◆ Data for analysis ◆
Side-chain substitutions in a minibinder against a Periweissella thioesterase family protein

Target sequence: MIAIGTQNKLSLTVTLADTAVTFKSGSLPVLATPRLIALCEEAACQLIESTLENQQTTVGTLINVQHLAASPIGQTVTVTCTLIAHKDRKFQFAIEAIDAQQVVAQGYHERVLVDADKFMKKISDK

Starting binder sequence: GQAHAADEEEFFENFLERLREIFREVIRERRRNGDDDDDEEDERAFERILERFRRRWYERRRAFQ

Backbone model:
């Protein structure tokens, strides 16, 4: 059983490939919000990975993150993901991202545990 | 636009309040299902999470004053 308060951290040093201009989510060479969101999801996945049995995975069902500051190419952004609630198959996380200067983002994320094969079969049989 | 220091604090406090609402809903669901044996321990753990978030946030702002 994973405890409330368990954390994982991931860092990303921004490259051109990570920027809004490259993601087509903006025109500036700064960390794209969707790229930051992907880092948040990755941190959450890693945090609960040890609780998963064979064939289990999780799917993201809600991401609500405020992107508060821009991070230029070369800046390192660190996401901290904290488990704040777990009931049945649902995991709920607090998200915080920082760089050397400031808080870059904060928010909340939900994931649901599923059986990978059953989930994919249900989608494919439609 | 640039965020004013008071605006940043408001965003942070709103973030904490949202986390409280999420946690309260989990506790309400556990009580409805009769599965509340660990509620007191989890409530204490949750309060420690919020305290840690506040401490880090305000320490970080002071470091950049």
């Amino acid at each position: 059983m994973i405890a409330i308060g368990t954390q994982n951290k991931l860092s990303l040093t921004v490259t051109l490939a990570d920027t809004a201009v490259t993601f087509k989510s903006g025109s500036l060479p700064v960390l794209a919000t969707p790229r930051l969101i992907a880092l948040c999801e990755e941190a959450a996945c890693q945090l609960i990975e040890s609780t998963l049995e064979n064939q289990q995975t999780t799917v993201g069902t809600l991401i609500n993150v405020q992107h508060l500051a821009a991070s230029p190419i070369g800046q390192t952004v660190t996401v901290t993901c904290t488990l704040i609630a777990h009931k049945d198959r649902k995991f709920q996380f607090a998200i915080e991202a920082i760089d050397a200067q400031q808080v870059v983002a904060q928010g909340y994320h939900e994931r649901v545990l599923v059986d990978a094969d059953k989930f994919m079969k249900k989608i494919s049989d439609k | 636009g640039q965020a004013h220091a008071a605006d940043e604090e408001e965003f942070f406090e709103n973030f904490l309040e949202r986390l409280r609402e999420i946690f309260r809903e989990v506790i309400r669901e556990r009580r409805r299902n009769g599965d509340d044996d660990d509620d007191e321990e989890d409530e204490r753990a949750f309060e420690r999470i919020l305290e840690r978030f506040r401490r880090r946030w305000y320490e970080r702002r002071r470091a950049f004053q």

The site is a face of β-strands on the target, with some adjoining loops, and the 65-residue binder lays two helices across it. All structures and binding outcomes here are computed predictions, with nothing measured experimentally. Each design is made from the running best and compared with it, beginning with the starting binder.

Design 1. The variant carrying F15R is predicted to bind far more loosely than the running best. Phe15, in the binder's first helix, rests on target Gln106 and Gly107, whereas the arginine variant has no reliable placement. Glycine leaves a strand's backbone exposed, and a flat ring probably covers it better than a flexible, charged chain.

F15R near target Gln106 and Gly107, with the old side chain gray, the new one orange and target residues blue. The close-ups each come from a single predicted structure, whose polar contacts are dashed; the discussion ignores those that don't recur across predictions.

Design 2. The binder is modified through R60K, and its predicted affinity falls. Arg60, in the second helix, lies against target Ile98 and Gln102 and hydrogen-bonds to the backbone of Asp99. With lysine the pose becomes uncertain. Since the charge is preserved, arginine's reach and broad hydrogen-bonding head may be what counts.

---

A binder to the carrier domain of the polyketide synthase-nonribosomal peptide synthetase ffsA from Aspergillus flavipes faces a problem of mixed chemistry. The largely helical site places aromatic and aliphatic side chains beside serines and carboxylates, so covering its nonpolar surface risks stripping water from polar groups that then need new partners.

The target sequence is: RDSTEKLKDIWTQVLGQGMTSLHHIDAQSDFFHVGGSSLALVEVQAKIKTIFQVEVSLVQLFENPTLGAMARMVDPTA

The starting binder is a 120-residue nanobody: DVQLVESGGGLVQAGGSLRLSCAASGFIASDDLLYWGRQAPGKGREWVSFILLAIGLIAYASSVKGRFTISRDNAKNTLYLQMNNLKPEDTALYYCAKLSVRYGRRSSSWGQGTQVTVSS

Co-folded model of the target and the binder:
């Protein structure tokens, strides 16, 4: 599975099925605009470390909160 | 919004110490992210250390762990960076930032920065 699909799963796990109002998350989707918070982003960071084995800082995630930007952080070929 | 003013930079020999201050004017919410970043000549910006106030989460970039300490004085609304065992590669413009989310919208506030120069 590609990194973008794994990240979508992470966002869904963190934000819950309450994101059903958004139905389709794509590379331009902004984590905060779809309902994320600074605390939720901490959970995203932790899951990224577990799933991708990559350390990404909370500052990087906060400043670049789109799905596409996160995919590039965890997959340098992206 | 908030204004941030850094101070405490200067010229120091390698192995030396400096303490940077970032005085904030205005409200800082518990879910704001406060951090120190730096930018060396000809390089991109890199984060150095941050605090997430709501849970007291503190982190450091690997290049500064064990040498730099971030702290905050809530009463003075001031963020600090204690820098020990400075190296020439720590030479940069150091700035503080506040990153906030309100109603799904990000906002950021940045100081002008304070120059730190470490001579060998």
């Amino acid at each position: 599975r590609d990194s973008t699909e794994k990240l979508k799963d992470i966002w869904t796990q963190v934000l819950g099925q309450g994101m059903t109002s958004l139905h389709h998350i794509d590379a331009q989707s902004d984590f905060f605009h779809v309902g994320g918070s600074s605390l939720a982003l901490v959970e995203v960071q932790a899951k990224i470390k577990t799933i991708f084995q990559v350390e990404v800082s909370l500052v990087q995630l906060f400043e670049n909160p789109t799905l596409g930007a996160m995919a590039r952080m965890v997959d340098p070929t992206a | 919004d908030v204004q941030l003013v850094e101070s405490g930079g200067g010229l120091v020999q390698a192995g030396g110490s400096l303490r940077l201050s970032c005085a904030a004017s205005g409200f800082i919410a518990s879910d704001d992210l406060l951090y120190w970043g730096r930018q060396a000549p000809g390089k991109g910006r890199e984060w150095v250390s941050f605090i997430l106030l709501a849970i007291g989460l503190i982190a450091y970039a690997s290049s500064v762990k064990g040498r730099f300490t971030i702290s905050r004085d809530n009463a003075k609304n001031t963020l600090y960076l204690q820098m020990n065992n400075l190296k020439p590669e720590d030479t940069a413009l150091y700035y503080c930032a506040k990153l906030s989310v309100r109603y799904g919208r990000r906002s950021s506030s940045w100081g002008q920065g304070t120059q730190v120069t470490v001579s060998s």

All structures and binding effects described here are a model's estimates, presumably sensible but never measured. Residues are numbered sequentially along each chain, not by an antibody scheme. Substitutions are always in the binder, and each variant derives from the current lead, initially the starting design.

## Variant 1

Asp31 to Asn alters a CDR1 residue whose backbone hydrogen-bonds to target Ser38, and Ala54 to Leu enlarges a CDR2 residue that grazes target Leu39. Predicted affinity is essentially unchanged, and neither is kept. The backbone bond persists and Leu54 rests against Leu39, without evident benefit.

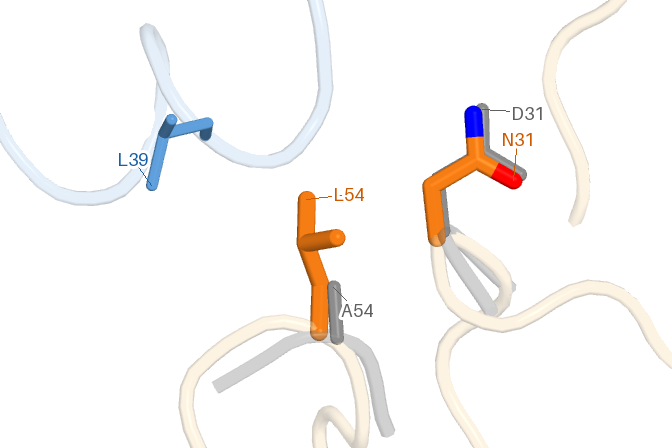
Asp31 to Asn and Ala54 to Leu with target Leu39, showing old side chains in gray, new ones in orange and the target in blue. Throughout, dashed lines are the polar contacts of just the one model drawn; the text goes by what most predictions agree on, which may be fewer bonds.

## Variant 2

◆ How to complete this task ◆
Referring to the material above, set down exactly the lines between the line with "F15R near target" and the line with "Design 2. The", inclusive, and no other lines.

◆ Written solution ◆
F15R near target Gln106 and Gly107, with the old side chain gray, the new one orange and target residues blue. The close-ups each come from a single predicted structure, whose polar contacts are dashed; the discussion ignores those that don't recur across predictions.

Design 2. The binder is modified through R60K, and its predicted affinity falls. Arg60, in the second helix, lies against target Ile98 and Gln102 and hydrogen-bonds to the backbone of Asp99. With lysine the pose becomes uncertain. Since the charge is preserved, arginine's reach and broad hydrogen-bonding head may be what counts.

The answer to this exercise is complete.